What the task asks> Should the word "parent" occur in a line of the records, copy that line.

Data records:
********************

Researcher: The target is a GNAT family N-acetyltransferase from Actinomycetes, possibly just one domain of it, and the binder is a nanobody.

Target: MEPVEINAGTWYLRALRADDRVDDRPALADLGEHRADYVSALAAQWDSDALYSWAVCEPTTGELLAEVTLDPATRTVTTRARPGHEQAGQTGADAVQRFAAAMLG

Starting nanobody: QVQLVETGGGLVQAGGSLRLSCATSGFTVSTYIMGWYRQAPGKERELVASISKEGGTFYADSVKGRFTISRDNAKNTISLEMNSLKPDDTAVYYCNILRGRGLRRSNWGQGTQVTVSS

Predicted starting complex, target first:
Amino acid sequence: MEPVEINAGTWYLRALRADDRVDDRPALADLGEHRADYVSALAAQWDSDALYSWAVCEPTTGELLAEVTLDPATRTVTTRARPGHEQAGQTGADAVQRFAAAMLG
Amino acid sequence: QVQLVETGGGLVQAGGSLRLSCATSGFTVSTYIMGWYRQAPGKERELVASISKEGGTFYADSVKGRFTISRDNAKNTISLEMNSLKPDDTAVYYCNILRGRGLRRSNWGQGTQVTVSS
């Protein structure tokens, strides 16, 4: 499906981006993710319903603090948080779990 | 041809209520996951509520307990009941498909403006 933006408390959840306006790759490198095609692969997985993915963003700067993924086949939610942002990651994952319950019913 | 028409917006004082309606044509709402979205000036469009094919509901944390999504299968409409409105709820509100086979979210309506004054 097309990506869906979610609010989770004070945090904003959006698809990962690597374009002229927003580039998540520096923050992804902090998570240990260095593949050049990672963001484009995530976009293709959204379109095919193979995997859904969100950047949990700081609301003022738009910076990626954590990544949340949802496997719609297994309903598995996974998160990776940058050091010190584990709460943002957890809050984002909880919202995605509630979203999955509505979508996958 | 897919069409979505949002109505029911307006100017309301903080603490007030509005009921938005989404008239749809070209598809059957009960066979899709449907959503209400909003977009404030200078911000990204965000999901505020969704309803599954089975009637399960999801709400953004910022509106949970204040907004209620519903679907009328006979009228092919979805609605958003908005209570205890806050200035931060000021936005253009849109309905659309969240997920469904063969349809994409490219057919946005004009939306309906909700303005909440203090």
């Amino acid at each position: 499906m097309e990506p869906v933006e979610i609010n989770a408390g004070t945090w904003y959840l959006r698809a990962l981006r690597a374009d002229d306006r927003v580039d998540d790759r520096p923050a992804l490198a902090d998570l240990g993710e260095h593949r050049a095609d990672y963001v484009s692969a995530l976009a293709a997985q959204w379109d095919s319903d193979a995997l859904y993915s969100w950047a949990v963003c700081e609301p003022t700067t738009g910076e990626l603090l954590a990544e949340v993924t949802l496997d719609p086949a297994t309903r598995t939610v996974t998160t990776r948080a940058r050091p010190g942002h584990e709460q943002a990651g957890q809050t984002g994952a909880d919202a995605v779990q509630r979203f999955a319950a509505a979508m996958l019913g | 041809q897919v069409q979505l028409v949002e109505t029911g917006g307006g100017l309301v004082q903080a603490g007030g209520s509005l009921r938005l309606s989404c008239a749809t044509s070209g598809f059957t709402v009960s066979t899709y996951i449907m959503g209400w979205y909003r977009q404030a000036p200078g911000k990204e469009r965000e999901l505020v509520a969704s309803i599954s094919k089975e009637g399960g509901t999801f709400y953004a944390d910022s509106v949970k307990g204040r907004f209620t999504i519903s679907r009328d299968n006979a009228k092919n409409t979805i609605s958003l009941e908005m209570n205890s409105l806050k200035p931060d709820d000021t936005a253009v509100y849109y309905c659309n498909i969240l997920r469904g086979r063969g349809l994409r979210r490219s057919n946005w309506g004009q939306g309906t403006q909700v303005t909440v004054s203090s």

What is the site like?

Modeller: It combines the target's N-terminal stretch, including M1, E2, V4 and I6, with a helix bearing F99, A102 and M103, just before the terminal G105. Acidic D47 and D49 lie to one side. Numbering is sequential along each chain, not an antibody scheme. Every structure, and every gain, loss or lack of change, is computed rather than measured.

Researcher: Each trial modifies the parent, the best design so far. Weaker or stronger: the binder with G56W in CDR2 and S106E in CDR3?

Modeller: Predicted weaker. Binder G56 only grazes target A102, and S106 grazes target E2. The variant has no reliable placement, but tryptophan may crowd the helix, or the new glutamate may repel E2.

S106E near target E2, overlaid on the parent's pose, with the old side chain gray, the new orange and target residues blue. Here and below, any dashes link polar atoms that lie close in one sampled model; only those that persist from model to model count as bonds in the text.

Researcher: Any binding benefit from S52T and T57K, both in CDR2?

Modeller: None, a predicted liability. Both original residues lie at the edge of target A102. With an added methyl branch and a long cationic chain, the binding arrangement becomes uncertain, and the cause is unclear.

********************

Output for this exercise>
Researcher: Each trial modifies the parent, the best design so far. Weaker or stronger: the binder with G56W in CDR2 and S106E in CDR3?
S106E near target E2, overlaid on the parent's pose, with the old side chain gray, the new orange and target residues blue. Here and below, any dashes link polar atoms that lie close in one sampled model; only those that persist from model to model count as bonds in the text.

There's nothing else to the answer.